Since the legal decision, the export of around 450,000 bpd from Kurdistan has ceased, resulting in daily financial losses exceeding $33 million and totaling more than $1 billion per month. The shutdown of the Iraq-Turkiye pipeline poses a major crisis for Iraq, whose economy heavily relies on energy exports. Additionally, the Kurdistan region has been impacted as it relied on funds from Ankara to pay the salaries of its employees.

The closure of the pipeline has also led foreign companies operating in the region, such as DNO and Genel Energy, to cancel their production forecasts for Kurdish oil, further complicating the situation.

Global impact and oil prices

The impact of the pipeline suspension extends beyond Iraq. The world is losing nearly 450,000 bpd, which has implications for global oil prices. The halt also affects US efforts to mediate between Erbil and Baghdad to ensure the flow of Iraqi oil. The US had made attempts to resolve differences between the two parties, but the pipeline suspension hampers these efforts.

Furthermore, the pipeline shutdown may prompt Ankara to search for alternative sources of oil. Currently, Turkiye imports about 24 percent of its total oil imports from Iraq. If the pipeline remains inactive, Turkiye may turn to Russia and Iran, who provide 15 percent and 12 percent of Turkish oil imports, respectively. This scenario will not align with Washington’s interests as it seeks to reduce global oil dependency on Moscow and Tehran.

The loss of oil exports from the Kurdistan region also means a significant funding reduction for Washington’s allies in the region. The KRG, for instance, had an estimated loss of over $2.2 billion during the 87-day pipeline shutdown.

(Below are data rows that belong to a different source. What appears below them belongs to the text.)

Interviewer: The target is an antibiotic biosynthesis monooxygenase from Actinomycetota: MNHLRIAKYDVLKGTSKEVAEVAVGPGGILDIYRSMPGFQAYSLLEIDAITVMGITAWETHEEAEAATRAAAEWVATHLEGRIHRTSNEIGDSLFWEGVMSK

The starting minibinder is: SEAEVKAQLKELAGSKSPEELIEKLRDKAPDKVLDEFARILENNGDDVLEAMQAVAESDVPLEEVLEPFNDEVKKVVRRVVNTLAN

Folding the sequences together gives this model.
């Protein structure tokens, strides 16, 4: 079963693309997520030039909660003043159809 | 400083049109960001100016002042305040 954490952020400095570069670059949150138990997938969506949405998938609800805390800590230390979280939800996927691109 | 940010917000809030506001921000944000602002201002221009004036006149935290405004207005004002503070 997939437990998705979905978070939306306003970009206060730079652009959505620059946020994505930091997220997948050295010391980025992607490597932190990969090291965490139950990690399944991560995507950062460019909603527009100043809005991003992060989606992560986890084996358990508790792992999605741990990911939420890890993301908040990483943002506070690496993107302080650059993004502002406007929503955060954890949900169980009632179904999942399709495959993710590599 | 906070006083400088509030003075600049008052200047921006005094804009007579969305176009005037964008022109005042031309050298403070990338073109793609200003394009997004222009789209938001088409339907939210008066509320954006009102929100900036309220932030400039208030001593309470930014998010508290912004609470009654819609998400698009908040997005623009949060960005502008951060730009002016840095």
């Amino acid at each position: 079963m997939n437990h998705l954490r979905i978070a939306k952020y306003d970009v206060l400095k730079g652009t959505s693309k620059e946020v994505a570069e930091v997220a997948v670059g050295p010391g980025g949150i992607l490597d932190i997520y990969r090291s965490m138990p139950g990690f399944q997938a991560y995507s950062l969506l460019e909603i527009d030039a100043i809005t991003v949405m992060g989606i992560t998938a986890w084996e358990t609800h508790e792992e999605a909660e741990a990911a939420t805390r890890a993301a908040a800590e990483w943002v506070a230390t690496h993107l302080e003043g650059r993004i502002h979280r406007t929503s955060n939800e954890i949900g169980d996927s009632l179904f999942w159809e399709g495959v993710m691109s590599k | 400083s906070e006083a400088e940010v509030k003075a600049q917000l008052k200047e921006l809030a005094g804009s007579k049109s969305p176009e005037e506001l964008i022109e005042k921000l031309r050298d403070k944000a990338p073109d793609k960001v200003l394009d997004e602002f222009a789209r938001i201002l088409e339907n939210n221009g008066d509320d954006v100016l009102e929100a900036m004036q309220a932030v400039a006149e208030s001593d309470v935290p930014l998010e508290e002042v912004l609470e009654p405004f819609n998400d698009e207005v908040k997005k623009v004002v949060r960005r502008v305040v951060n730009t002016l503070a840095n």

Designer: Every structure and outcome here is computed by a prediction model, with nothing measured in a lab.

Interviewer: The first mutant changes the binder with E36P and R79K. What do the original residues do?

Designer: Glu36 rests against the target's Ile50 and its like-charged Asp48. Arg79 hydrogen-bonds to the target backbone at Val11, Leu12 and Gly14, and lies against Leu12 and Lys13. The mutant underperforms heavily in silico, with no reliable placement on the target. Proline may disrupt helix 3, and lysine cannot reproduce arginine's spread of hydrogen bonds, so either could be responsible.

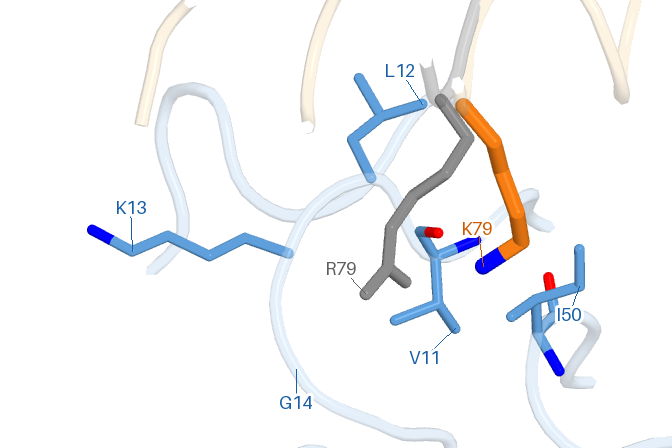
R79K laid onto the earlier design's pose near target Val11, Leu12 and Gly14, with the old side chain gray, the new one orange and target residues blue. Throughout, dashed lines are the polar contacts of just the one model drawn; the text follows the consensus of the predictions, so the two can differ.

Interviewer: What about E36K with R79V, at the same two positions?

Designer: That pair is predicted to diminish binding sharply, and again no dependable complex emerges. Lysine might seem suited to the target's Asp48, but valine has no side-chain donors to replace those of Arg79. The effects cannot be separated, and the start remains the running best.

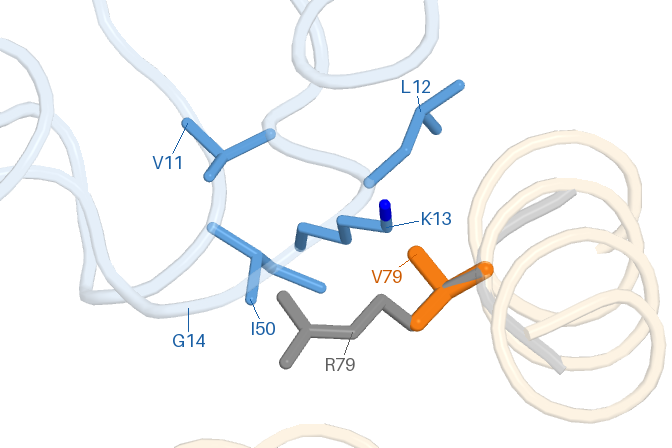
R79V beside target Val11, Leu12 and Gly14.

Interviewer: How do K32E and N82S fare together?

Since the court ruling and the subsequent halt in Iraqi oil exports to Turkiye, there have been efforts to reactivate the Iraq-Turkiye pipeline. Iraq’s political victory in the arbitration lawsuit will come at a high cost if Turkiye does not agree to re-import oil through the pipeline.

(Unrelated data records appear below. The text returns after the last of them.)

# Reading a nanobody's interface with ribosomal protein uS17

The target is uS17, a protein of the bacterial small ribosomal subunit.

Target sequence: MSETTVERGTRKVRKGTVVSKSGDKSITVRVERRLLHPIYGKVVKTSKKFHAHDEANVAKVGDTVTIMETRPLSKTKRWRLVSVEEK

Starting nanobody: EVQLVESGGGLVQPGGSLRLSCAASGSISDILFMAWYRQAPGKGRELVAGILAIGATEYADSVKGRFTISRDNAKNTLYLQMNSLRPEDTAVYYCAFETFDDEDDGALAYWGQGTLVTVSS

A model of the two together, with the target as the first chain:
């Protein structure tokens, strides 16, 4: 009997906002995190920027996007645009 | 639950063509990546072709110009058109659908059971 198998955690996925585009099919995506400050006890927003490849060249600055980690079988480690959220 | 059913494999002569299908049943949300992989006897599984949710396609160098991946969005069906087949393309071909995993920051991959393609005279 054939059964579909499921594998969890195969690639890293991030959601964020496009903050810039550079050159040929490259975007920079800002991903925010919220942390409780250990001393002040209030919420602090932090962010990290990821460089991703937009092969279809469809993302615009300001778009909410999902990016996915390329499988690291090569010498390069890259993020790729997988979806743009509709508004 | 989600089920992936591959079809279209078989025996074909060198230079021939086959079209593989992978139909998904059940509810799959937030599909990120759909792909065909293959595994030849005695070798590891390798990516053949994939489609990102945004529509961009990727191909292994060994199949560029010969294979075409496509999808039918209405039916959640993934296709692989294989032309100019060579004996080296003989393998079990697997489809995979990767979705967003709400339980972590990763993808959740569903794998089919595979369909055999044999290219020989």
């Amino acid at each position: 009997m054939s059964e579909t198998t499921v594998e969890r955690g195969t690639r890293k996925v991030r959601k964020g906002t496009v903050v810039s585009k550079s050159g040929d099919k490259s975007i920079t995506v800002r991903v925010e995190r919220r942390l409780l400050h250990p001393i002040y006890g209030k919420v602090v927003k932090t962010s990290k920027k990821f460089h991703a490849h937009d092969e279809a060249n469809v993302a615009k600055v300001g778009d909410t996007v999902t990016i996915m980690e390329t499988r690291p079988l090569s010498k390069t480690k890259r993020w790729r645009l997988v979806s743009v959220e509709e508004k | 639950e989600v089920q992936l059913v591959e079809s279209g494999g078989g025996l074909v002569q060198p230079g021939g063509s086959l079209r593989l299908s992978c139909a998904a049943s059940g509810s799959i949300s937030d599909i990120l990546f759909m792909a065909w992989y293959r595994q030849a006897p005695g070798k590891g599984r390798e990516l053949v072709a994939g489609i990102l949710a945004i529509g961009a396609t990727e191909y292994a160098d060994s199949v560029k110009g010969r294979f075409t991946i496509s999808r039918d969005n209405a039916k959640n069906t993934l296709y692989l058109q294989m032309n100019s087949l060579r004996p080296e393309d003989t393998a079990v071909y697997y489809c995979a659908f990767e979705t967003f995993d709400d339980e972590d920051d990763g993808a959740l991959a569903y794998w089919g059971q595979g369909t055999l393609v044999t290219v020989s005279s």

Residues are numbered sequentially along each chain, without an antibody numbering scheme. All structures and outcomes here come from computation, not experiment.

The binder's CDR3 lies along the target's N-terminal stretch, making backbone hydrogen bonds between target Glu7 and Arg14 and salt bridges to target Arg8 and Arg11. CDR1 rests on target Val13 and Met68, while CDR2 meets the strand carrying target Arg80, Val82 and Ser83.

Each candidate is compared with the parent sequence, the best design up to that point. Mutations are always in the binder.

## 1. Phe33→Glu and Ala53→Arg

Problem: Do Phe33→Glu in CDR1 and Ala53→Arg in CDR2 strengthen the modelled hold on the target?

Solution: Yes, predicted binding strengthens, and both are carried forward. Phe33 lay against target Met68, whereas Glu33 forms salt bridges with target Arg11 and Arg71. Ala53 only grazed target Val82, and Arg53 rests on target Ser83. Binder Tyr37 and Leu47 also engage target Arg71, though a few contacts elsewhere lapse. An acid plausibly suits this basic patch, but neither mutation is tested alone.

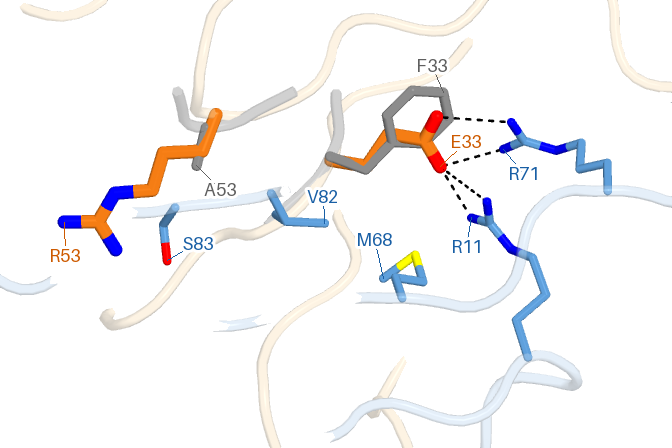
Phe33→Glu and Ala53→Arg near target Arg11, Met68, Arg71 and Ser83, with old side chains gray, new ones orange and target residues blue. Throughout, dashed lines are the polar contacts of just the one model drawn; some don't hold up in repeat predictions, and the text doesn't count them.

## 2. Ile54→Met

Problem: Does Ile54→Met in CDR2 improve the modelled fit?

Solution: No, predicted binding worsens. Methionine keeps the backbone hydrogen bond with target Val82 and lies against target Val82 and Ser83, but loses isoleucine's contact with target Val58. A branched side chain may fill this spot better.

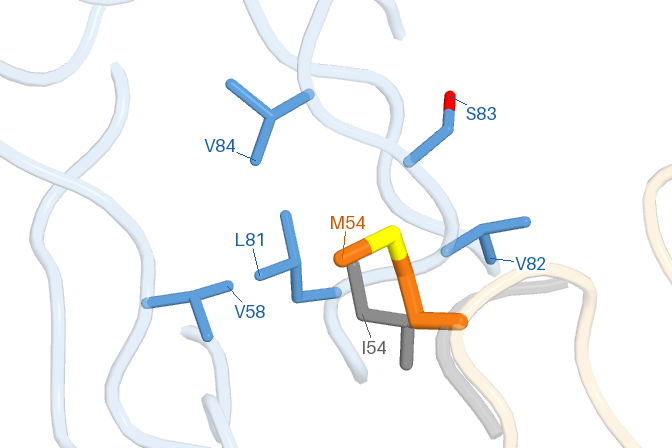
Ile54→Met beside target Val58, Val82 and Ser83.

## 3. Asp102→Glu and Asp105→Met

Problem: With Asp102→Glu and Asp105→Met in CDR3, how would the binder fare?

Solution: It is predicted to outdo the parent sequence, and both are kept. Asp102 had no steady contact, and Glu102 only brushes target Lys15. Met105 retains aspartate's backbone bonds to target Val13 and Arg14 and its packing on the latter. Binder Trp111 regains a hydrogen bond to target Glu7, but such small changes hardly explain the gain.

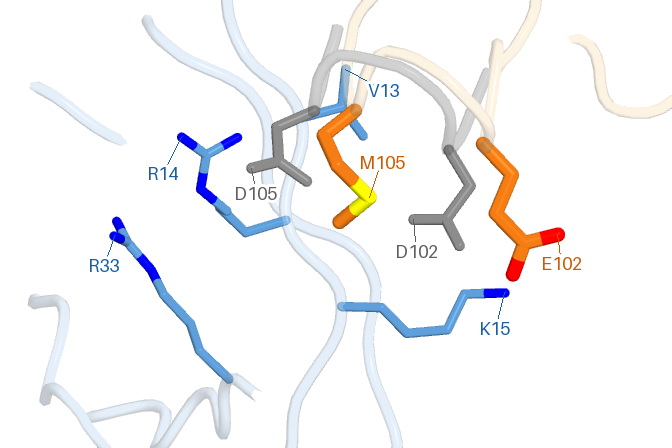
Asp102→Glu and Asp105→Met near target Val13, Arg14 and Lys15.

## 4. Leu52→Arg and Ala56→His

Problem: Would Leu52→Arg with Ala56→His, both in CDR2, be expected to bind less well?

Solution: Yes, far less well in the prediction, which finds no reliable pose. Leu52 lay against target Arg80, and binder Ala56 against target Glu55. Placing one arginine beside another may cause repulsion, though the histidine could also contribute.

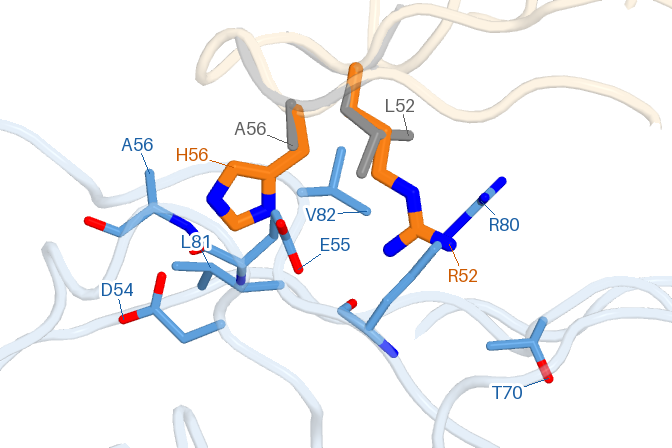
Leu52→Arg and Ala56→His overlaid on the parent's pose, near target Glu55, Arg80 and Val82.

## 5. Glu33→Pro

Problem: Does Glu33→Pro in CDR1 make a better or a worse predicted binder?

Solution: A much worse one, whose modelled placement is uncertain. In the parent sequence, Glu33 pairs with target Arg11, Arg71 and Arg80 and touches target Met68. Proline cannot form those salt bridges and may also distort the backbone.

The situation raises questions about the extent of Ankara’s genuine commitment to cooperate with Baghdad. Despite Erdogan’s public declarations of cooperation, depriving Iraq of significant monthly revenues sharply contradicts these statements. Turkiye’s illegal importation of oil from the Kurdistan region for the past nine years, in contravention of its agreements with Baghdad, is evidence aplenty that it does not respect Iraq’s sovereignty and territorial integrity.